Quinn argued that these three unique characteristics mean the real question could be whether to classify crypto as a “fraud” or a “bubble.”

“Every previous bubble I’ve encountered has involved either a commodity, a collectible, or an asset with associated cash flows…[b]ecause historically, producing a financial asset with no associated cash flows and marketing it as an investment would have been considered fraud,” he wrote. “And a fraud and a bubble are two different things.”

Quinn is careful not to portray all cryptocurrencies in the same light. He writes that some, like Bitcoin, shouldn’t be considered frauds because they don’t have a main “perpetrator.”

“Bitcoin was created as a sincere—if somewhat unhinged—political project, and operates independently of its creator. It’s a bad investment in the same way that a fraud is a bad investment, but it’s not a fraud,” he wrote.

Blockchain’s proponents

Of course, for every crypto skeptic, there’s a supporter ready to counter their argument. Even some of Wall Street’s most respected investors have become crypto bulls. The billionaire hedge funder Bill Miller said in January of 2022 that he has 50% of his net worth in Bitcoin. In May, he called the cryptocurrency “insurance” against financial disasters on the Richer, Wiser, Happier podcast.

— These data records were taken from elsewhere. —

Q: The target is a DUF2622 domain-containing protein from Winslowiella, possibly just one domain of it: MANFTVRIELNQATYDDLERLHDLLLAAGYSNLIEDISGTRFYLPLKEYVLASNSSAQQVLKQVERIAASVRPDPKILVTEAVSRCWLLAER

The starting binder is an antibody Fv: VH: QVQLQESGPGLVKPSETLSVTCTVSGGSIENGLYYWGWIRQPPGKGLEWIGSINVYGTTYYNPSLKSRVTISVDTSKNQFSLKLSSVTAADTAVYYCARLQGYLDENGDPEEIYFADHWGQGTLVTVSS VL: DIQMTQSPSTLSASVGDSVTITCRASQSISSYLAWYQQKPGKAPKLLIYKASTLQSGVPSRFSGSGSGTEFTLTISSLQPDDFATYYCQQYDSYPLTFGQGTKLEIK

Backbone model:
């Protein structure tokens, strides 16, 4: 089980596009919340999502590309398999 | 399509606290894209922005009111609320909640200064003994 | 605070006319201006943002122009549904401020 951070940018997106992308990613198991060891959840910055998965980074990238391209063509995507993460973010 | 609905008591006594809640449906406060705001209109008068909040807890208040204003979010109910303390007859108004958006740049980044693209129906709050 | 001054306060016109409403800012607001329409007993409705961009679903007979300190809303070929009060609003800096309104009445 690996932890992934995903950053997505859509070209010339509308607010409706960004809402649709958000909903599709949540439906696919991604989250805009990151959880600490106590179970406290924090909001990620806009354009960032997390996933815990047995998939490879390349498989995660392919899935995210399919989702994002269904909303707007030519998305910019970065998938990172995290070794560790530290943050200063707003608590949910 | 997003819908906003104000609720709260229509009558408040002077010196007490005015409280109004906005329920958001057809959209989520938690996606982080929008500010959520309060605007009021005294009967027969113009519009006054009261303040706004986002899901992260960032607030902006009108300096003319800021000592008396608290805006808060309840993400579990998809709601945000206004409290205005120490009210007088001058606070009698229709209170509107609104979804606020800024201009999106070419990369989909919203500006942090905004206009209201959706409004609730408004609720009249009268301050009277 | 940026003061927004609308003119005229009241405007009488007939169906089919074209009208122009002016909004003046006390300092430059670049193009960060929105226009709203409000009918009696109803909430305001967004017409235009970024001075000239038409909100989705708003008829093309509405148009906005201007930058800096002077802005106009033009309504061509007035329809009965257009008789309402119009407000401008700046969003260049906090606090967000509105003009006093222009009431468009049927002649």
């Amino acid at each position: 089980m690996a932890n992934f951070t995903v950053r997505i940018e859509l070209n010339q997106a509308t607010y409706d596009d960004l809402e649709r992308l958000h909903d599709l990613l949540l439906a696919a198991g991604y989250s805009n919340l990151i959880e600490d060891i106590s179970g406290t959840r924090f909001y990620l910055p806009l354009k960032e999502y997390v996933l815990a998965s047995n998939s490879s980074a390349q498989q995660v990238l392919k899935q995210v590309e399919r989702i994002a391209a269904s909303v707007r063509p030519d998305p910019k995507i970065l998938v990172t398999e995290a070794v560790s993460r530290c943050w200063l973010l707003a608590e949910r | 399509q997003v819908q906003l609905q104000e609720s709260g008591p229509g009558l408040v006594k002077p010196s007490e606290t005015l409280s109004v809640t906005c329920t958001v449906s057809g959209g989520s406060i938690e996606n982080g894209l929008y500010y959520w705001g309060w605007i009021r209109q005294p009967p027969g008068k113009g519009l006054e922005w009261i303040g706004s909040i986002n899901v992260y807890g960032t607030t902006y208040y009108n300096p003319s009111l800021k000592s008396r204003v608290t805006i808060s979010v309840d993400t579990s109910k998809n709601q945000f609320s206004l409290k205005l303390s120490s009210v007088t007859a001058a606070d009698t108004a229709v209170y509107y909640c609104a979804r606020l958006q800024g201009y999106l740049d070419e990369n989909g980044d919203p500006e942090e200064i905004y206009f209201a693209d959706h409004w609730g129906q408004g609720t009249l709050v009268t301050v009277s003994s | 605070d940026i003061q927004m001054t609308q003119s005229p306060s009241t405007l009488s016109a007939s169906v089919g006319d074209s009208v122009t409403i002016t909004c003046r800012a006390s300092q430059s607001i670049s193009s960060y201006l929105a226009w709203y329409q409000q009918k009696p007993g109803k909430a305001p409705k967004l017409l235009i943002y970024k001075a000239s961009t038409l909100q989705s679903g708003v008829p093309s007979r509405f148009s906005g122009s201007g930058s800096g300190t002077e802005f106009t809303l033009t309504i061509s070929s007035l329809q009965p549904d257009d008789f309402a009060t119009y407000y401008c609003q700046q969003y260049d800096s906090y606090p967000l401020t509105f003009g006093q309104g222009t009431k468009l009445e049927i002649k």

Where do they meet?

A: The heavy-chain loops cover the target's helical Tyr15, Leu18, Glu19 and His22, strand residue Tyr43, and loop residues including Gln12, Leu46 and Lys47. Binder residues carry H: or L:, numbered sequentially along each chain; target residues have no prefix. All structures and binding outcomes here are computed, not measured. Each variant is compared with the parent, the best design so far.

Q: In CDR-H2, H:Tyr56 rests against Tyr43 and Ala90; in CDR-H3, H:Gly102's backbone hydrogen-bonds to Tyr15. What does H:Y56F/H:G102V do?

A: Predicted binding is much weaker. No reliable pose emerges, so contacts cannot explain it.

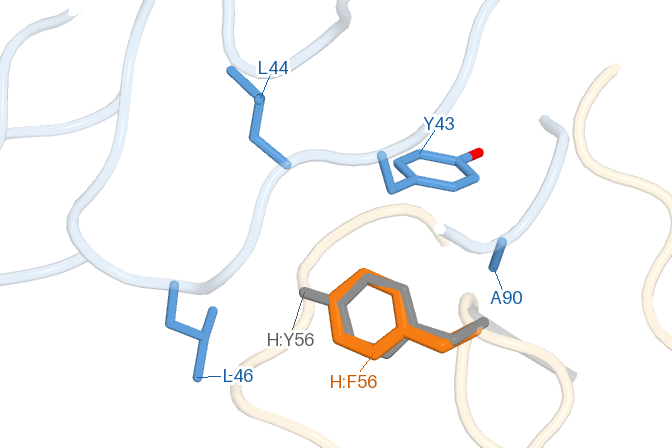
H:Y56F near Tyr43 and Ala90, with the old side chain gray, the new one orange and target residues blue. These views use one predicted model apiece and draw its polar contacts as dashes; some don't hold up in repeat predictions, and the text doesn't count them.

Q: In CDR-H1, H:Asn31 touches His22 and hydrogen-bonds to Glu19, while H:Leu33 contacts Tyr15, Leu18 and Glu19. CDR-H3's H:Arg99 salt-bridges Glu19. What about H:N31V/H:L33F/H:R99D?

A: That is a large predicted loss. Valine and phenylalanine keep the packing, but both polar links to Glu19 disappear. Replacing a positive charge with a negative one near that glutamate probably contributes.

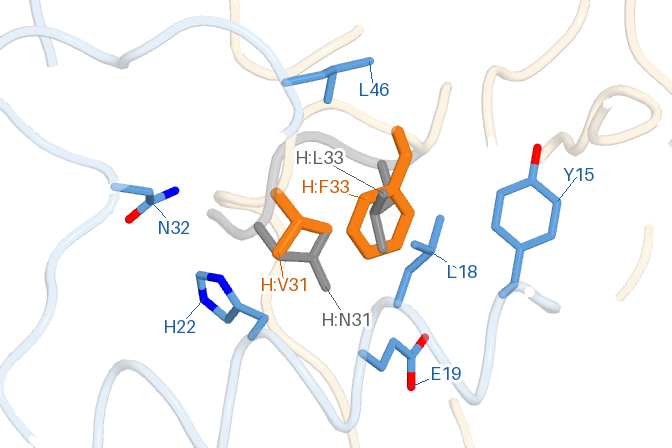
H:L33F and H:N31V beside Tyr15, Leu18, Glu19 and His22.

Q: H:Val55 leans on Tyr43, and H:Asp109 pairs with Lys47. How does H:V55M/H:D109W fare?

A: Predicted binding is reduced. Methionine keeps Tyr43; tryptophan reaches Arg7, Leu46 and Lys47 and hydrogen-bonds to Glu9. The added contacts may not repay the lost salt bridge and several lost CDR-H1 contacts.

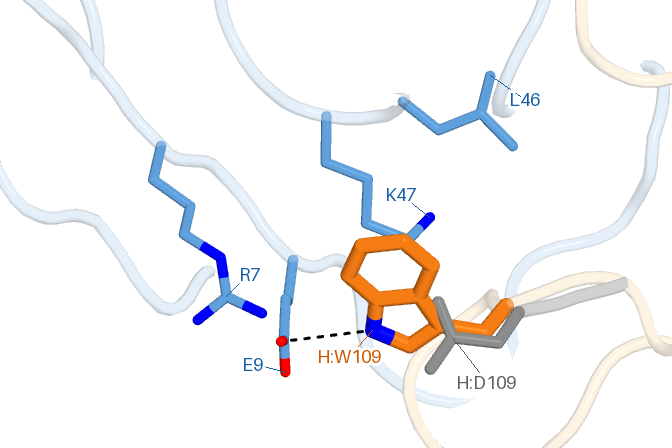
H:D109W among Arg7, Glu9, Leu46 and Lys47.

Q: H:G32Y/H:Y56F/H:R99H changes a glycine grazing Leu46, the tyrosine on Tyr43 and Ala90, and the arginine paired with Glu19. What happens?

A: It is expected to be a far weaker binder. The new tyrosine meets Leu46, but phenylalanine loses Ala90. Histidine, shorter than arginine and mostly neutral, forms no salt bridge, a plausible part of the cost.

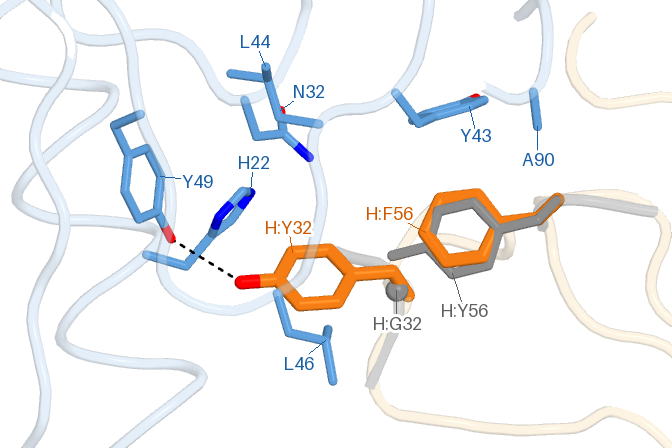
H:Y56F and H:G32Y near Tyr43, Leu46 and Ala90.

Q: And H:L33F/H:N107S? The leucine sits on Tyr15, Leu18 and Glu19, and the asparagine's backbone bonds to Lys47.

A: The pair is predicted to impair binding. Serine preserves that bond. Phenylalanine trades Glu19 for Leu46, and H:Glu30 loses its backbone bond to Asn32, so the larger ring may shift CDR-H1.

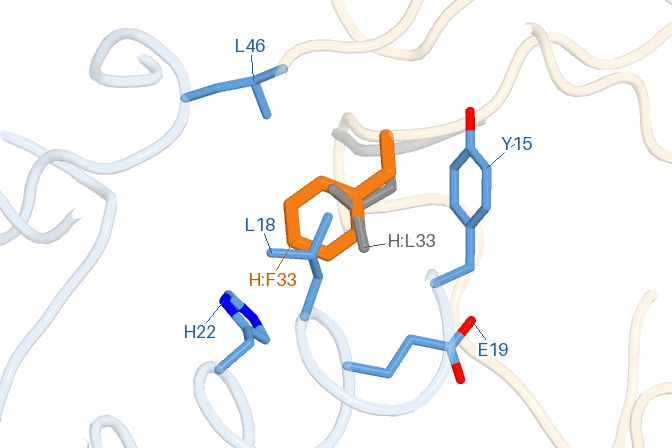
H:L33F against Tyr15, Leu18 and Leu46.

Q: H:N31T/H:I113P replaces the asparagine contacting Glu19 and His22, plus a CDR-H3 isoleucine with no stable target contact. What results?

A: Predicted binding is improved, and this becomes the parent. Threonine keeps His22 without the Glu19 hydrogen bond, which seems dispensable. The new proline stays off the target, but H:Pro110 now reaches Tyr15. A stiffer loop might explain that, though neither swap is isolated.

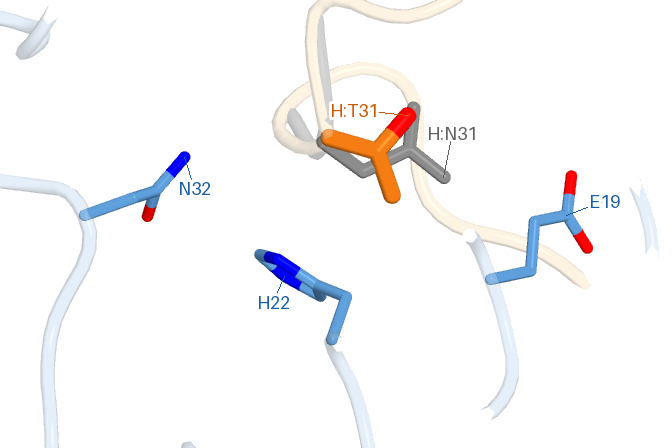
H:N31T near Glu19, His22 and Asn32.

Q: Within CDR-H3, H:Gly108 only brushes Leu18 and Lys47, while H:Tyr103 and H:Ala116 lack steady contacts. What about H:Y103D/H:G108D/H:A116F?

And the financial services industry has also leaned into blockchain technology in recent years. Visa’s current president, Ryan McInerney, who is set to become CEO in February, told Fortune’s Alan Murray in November that there may be “new use cases” for the blockchain in payments systems.

“We do a lot of work on different opportunities using the blockchain,” he said. We think it’s possible [it will be part of the future payment system], but we are in the very, very early innings. It’s yet to be seen.”

Carmelle Cadet, CEO of the fintech startup Emtech, told Fortune’s Sheryl Estrada in October that blockchain tech is the future and CFOs will likely adopt it in the coming years because it allows companies to account for assets and their ownership via a secure, decentralized ledger. 

An improvement on past Ponzis?

Still, Quinn argues that most cryptocurrencies could be viewed as a form of “improvement on the traditional Ponzi scheme,” and he isn’t the only one with that perspective. JPMorgan Chase CEO Jamie Dimon made a similar claim in September of last year, calling cryptocurrencies “decentralized Ponzi schemes” in testimony to the U.S. House Committee on Financial Services.  

“The notion that it’s good for anybody is unbelievable,” he said, arguing Bitcoin and other cryptocurrencies are “dangerous.”

And NYU professor emeritus Nouriel Roubini has repeatedly slammed cryptocurrencies for years, even calling them “Ponzi scams” and a form of “corrupt gambling” in recent interviews.

Cryptocurrencies like Bitcoin work the same way as Ponzi schemes, according to critics like Roubini and Quinn, with new investors paying out early investors because no actual cash flows are being produced.